Excerpts from a dataset
*** Block opens ***

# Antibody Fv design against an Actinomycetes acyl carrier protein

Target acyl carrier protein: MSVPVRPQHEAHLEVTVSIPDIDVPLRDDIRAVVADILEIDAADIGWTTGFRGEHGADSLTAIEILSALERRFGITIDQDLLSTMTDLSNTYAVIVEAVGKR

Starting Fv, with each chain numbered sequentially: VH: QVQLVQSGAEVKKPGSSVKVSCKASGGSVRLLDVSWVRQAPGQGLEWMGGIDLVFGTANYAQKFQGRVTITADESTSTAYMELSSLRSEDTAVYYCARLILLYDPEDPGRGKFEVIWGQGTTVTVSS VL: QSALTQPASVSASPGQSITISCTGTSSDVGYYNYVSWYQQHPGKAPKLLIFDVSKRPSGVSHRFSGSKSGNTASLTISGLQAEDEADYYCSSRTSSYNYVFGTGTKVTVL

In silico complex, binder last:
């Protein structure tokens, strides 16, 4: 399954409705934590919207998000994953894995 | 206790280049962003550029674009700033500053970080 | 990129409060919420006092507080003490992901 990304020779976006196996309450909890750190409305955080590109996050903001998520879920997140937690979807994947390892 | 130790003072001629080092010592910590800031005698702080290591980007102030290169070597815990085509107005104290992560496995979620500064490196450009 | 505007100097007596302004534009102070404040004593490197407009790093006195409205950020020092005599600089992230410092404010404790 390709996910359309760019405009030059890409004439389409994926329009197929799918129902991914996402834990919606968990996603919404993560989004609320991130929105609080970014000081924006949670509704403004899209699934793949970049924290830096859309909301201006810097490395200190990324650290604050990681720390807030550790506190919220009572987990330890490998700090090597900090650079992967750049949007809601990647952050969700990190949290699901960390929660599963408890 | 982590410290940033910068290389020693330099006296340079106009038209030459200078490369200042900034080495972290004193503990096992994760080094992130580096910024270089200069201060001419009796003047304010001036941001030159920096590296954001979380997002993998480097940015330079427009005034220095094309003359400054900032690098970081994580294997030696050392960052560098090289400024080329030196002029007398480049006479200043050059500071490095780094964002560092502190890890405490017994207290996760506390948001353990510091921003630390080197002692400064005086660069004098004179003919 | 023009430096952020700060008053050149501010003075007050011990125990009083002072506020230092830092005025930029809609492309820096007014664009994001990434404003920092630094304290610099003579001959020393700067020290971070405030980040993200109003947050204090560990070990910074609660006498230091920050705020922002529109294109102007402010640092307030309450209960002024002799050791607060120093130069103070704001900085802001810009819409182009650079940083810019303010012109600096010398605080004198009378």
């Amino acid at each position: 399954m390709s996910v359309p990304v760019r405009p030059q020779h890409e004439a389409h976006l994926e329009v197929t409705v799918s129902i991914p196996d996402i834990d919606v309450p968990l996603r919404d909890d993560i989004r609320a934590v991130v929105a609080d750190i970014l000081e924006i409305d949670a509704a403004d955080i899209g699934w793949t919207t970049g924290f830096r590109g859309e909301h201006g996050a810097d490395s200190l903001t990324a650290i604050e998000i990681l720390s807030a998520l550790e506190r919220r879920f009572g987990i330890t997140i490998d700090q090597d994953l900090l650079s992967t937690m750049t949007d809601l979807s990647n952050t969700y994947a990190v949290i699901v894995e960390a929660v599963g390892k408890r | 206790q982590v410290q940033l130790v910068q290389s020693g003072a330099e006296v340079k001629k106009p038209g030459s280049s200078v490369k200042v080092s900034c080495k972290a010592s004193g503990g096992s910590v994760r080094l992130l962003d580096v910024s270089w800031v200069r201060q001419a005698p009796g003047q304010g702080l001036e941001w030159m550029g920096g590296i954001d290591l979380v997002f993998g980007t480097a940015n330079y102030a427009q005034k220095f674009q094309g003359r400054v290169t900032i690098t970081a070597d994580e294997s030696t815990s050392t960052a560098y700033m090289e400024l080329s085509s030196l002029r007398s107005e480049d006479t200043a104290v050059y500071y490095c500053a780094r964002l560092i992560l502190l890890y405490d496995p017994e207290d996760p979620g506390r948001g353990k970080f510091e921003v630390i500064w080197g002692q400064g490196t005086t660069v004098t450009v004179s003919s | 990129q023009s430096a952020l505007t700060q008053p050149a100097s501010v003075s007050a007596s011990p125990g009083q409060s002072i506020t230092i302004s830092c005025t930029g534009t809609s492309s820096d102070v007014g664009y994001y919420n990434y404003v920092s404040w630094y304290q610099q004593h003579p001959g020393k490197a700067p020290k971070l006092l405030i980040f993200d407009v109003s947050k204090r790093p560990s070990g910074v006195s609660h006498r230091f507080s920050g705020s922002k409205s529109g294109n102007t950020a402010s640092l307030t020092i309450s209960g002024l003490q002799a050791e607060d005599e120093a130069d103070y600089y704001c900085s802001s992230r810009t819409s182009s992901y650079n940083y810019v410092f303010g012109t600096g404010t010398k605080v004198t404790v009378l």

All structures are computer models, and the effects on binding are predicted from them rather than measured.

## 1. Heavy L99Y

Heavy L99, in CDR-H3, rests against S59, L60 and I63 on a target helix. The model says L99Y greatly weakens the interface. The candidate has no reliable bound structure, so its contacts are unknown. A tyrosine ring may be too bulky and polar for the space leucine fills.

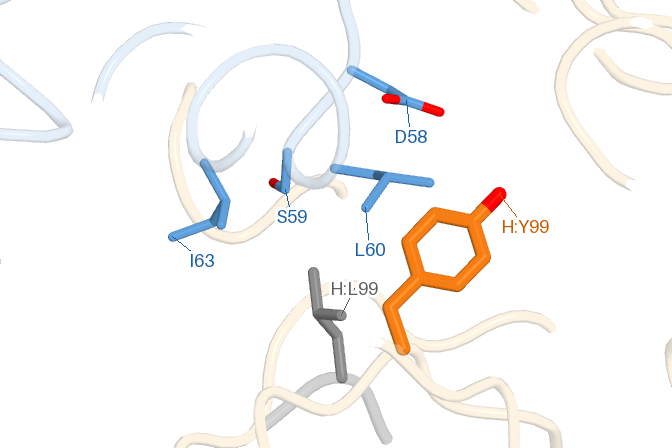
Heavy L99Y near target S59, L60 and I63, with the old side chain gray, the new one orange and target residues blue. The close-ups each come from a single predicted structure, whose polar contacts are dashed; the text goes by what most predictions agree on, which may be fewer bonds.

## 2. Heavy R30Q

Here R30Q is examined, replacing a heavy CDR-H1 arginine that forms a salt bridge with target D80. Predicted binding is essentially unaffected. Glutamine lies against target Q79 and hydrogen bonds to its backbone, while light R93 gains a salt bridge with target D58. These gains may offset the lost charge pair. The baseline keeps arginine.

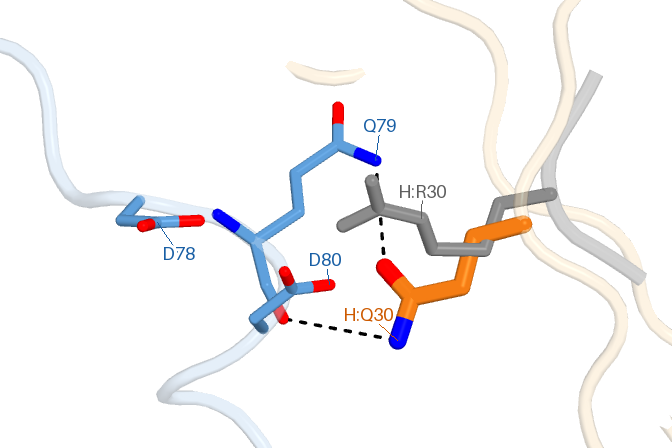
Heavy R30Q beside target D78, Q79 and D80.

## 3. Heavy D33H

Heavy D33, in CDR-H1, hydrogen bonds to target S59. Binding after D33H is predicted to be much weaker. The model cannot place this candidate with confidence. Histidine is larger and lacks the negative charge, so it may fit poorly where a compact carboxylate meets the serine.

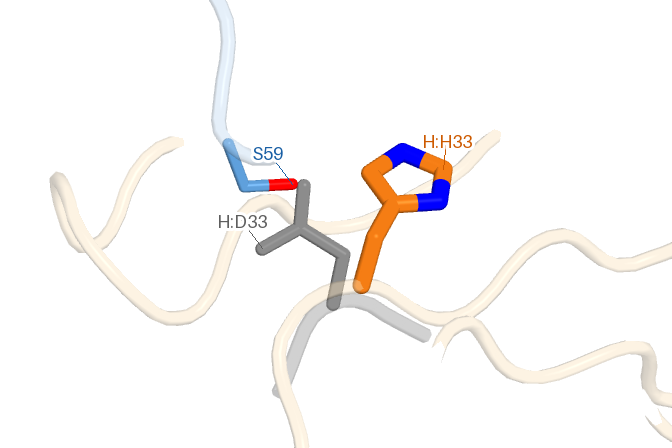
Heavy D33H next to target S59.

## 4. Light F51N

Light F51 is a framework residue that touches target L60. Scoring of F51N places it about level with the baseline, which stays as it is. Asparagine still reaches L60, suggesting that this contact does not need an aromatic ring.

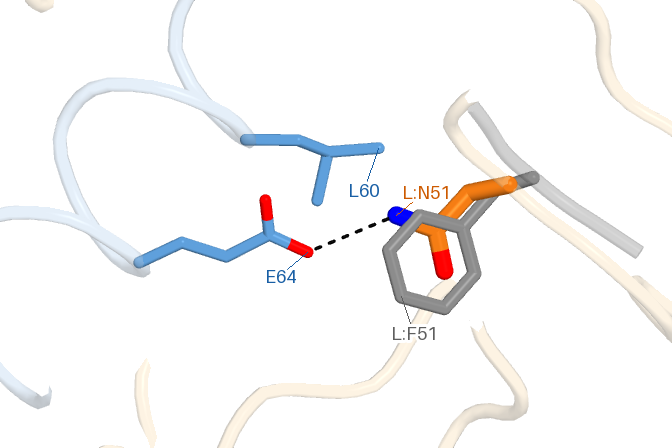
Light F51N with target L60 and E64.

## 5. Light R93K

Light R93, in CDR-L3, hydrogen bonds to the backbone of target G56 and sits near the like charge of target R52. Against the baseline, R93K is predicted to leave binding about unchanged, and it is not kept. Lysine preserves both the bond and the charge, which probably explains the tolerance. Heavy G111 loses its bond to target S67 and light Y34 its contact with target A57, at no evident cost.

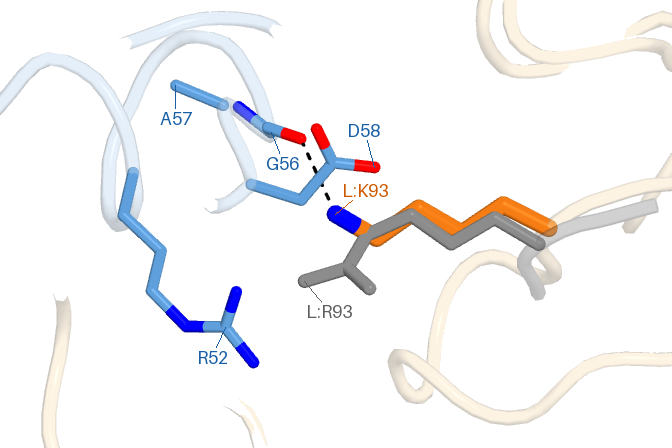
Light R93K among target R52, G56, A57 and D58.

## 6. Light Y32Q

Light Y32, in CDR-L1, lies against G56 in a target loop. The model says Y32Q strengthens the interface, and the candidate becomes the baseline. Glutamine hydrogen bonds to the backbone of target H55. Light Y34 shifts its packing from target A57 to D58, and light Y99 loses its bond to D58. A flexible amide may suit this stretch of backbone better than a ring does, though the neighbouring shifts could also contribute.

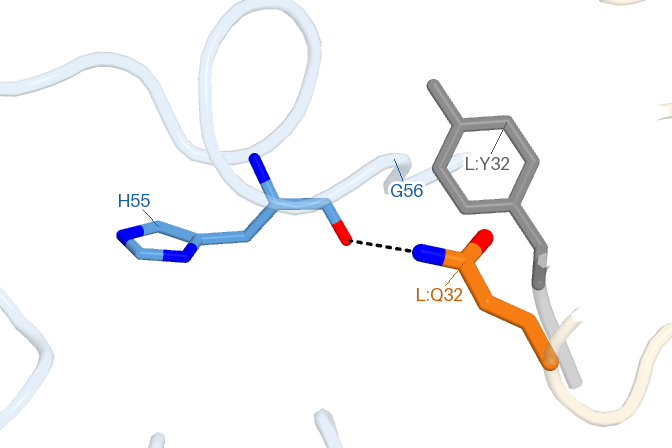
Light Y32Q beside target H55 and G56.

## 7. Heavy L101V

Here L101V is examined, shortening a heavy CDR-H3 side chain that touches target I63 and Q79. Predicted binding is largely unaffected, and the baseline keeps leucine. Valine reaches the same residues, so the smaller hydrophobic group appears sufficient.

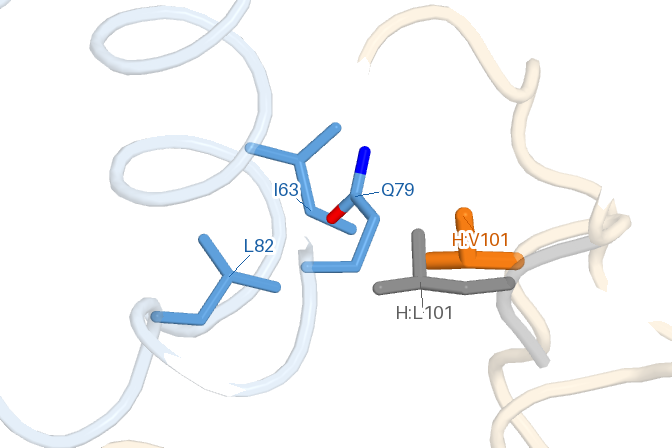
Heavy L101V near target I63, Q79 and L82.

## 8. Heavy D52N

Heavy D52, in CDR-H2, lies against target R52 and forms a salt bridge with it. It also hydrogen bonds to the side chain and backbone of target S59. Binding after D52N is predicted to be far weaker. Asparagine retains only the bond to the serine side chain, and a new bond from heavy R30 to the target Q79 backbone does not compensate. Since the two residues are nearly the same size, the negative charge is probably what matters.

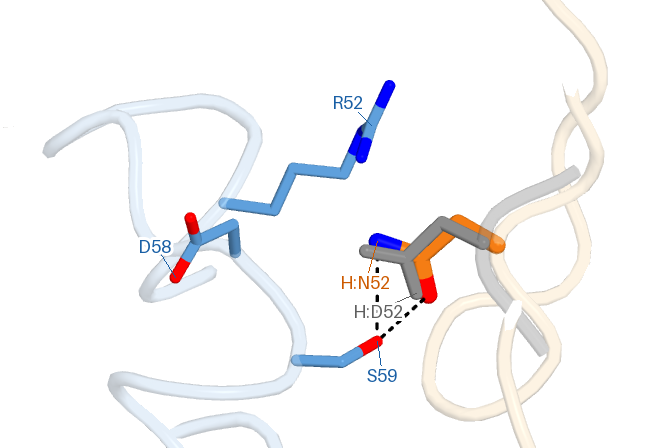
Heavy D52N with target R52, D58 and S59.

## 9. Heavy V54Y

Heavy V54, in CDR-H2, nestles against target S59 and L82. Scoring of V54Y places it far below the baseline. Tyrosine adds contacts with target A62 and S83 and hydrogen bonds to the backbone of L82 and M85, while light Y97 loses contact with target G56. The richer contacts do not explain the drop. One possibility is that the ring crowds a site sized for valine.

*** Block closes ***

WORK REQUIRED
Taking the entries above, write out exactly the lines starting with the line containing "Heavy L101V near target I63, Q79 and L82." and going on through the line containing "## 8. Heavy D52N", both included, and nothing else.

TASK OUTPUT
Heavy L101V near target I63, Q79 and L82.

## 8. Heavy D52N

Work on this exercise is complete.